▸ **ASSIGNED TASK**:
Look below for the line containing "Numbering is sequential" and the line containing "## Design 1: Arg103 and Ala106"; repeat exactly those two lines and all lines between them, and nothing else.
- Opening Delimiter -
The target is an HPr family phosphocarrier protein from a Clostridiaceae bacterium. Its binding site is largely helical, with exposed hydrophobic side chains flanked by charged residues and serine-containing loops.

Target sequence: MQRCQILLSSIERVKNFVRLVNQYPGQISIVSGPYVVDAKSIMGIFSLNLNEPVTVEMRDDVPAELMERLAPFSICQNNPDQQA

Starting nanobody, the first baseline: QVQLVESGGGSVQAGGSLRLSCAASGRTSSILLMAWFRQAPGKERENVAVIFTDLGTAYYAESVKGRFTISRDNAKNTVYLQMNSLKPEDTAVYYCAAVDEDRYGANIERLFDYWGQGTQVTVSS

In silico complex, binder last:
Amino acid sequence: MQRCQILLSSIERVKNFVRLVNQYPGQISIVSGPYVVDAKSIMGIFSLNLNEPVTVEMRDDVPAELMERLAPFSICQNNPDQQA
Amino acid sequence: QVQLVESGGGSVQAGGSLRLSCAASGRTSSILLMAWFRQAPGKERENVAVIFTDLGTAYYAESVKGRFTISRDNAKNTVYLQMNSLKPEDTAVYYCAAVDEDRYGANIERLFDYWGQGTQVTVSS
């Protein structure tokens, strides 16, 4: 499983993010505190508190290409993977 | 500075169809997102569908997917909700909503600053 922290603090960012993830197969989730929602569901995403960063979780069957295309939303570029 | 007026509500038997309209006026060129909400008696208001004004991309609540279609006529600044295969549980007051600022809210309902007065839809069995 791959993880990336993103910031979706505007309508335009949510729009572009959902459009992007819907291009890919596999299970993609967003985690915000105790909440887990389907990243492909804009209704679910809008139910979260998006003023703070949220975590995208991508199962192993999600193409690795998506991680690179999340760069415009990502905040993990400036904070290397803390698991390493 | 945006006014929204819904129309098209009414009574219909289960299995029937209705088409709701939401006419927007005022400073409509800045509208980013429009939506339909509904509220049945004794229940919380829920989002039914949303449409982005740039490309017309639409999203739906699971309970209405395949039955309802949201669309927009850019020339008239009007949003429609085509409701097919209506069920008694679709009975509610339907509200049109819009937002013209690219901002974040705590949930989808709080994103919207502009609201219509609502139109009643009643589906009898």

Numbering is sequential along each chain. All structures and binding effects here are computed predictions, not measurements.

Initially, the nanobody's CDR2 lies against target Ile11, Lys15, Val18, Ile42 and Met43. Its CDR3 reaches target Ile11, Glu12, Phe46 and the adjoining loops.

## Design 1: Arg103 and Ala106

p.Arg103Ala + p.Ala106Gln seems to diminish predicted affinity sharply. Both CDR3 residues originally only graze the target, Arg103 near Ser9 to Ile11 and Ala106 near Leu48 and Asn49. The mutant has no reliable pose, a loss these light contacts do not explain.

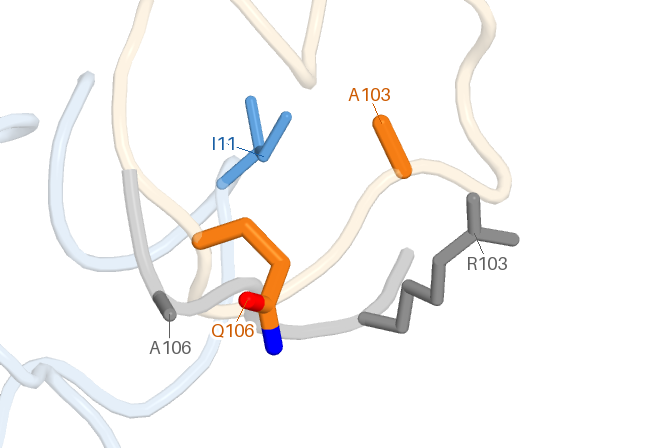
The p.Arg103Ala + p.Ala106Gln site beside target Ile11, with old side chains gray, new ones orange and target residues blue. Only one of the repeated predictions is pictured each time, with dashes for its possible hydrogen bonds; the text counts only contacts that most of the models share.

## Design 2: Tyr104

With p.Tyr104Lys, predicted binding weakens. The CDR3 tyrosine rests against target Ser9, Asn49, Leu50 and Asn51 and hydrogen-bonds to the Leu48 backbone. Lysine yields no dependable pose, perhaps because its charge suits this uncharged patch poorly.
- Closing Delimiter -
▸ **THE ANSWER**:
Numbering is sequential along each chain. All structures and binding effects here are computed predictions, not measurements.

Initially, the nanobody's CDR2 lies against target Ile11, Lys15, Val18, Ile42 and Met43. Its CDR3 reaches target Ile11, Glu12, Phe46 and the adjoining loops.

## Design 1: Arg103 and Ala106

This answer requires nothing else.